An example of an AI prompt to produce a two-case study with and without the use of AI is: ‘Assume the role of an Accounting Professor teaching an introductory accounting course. Generate one case study for students to use to learn the very basic format of a balance sheet without the use of AI. In addition, generate a second case study with the same format as the first case study for students to use to learn the very basic format of a balance sheet with the use of AI. Make sure the case study is real-world relevant. The case study is to include an assignment portion that allows faculty to measure the student’s performance.’
By using this two-case-study method, faculty can measure changes in student performance, allowing students and faculty to see how AI use can assist with case study topic comprehension.
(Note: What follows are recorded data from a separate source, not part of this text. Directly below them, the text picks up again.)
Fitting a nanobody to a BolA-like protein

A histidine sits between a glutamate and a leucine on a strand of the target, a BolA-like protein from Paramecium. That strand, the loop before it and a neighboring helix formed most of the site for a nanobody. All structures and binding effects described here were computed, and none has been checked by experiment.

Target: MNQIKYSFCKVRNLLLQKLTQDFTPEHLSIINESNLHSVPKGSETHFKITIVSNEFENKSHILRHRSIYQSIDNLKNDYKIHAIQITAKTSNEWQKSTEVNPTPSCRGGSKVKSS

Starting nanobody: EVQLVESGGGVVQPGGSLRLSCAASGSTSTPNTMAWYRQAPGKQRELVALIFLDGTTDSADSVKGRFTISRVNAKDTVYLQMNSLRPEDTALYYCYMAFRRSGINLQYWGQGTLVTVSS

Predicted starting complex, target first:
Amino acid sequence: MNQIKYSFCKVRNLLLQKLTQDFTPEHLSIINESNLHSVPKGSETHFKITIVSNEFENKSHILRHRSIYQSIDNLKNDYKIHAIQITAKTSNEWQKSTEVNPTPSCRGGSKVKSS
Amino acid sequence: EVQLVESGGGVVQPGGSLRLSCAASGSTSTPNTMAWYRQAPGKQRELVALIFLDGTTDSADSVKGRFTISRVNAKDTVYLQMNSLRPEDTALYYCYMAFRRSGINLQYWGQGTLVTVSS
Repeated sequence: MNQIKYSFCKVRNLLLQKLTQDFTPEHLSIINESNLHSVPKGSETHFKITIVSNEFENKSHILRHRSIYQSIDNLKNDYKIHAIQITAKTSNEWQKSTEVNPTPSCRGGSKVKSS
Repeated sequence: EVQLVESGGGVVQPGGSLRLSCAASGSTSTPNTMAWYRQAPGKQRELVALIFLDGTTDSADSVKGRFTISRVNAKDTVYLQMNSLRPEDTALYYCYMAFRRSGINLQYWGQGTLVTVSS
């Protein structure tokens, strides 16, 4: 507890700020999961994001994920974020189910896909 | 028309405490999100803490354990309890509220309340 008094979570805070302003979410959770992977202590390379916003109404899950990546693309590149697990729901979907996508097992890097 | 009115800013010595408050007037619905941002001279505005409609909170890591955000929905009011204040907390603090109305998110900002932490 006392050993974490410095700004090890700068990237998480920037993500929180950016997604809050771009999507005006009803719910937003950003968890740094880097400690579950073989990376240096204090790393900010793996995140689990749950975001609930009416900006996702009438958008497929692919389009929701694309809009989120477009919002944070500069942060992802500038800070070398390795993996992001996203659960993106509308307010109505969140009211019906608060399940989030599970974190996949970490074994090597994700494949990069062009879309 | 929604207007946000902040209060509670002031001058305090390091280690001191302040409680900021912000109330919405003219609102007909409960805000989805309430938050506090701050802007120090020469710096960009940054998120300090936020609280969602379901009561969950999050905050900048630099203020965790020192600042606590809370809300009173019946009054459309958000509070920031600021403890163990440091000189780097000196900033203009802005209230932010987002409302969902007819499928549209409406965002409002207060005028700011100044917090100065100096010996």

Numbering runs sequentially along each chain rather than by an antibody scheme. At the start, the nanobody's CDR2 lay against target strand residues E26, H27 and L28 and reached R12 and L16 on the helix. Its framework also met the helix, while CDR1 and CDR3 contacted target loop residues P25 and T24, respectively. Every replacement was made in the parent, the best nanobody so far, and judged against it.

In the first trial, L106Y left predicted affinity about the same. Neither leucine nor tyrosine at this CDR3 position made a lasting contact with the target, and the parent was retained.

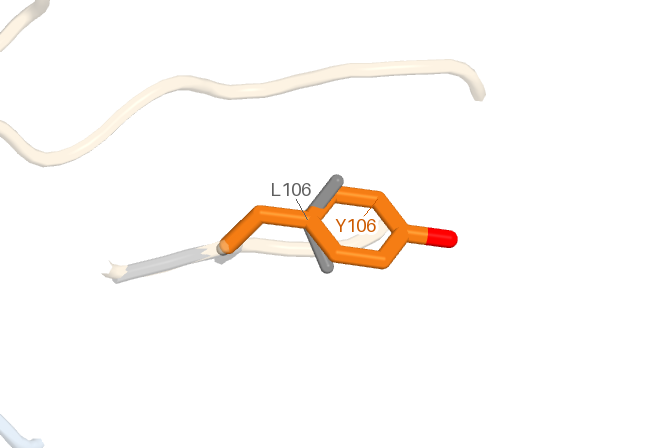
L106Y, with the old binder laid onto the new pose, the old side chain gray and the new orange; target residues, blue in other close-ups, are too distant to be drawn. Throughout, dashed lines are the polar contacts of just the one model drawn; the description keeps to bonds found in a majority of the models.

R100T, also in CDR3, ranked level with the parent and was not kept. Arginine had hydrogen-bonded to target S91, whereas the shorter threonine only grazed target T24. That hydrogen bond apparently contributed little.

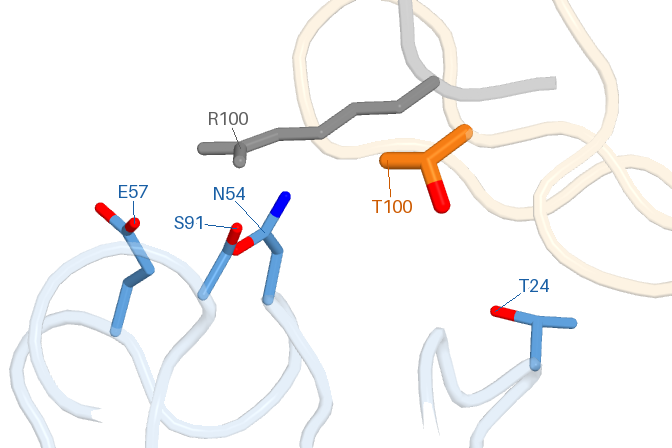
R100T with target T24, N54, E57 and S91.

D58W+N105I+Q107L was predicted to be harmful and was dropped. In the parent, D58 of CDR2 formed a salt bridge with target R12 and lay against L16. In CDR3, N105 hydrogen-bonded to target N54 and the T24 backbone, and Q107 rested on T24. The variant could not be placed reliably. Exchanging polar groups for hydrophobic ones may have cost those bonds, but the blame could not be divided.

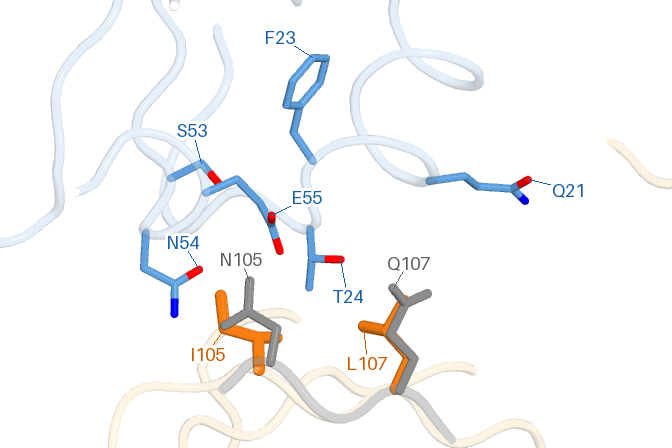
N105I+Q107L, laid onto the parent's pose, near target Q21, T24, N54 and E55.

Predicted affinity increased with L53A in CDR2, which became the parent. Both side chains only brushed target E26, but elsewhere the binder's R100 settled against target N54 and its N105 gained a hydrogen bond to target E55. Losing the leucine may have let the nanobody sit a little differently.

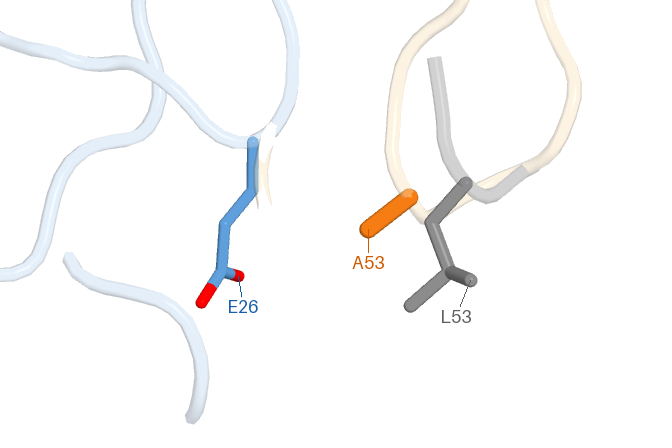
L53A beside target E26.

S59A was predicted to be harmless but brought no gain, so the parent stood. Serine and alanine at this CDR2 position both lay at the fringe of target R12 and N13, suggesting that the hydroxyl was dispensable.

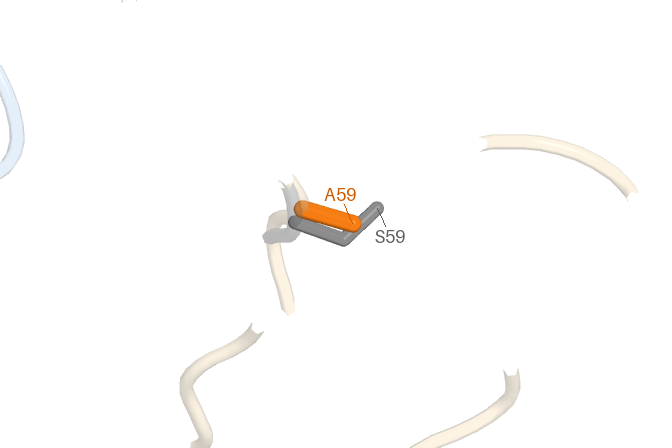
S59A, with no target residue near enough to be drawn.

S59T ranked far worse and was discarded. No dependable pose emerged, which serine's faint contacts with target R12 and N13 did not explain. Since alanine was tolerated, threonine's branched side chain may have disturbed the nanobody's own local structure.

Providing the answer sheets to students will enable them to compare their performance and critically analyze the AI output.
A valuable measure to assess would be the amount of time the student spent on each case. A line item on the case study can be added by AI by including a prompt such as: ‘Provide an item at the end of the case to enable students to report the amount of time that they spent on each of the case studies.’
In addition to the non-AI case and the AI-usage case, students can also perform conceptual evaluations. Such evaluations can be qualitative, allowing the student to critically evaluate how AI assists in efficiency and accuracy on the topic. Another focus could be qualitative evaluations on how AI can be used in their future careers based on the specified topic in the case study. For example, a conceptual question might address how someone in their profession would benefit from AI to help them perform better in their future careers. If these cases are created to be used throughout a course term, students can gain a clearer picture of how AI might be applied to their classroom experience.
In conclusion, faculty can use AI to create tools, such as case studies which are focused on specific topics, to expose students to real-world scenarios and reinforce student learning. It is very important, as faculty and students use AI, to acknowledge that current AI outputs may not always be accurate. Faculty and students should evaluate the accuracy of AI-generated output and adjust as necessary. Experimenting with various AI inputs will allow faculty to become more comfortable with using AI. Recognizing AI’s role in the classroom does not replace faculty, but it can help provide excellent learning opportunities for students and demonstrate how AI can be used effectively.
Rhonda Gilreath is an associate professor of accounting at Tiffin University in Northwest Ohio. She enjoys exploring new opportunities to implement in the classroom to improve pedagogical approaches to prepare her students for career readiness.
References
Afzaal, M., Shanshan, X., Yan, D., and Younas, M. 2024. “Mapping Artificial Intelligence Integration in Education: A Decade of Innovation and Impact (2013–2023)—A Bibliometric Analysis.” IEEE Access 12: 113275–113299. https://doi.org/10.1109/ACCESS.2024.3443313.
Amado-Salvatierra, H. R., Morales-Chan, M., Hernandez-Rizzardini, R., and Rosales, M. 2024. “Exploring Educators’ Perceptions: Artificial Intelligence Integration in Higher Education.” In 2024 IEEE World Engineering Education Conference (EDUNINE), 1–5. https://doi.org/10.1109/EDUNINE60625.2024.10500578.
Holmes, W., Bialik, M., and Fadel, C. 2019. Artificial Intelligence in Education: Promises and Implications for Teaching and Learning. Boston: Center for Curriculum Redesign.
Hsiao, D., and Han, L. 2023. “The Impact of Data Analytics and Artificial Intelligence on the Future Accounting Profession: Perspectives from Accounting Students.” Journal of Theoretical Accounting Research 19 (1): 70–100.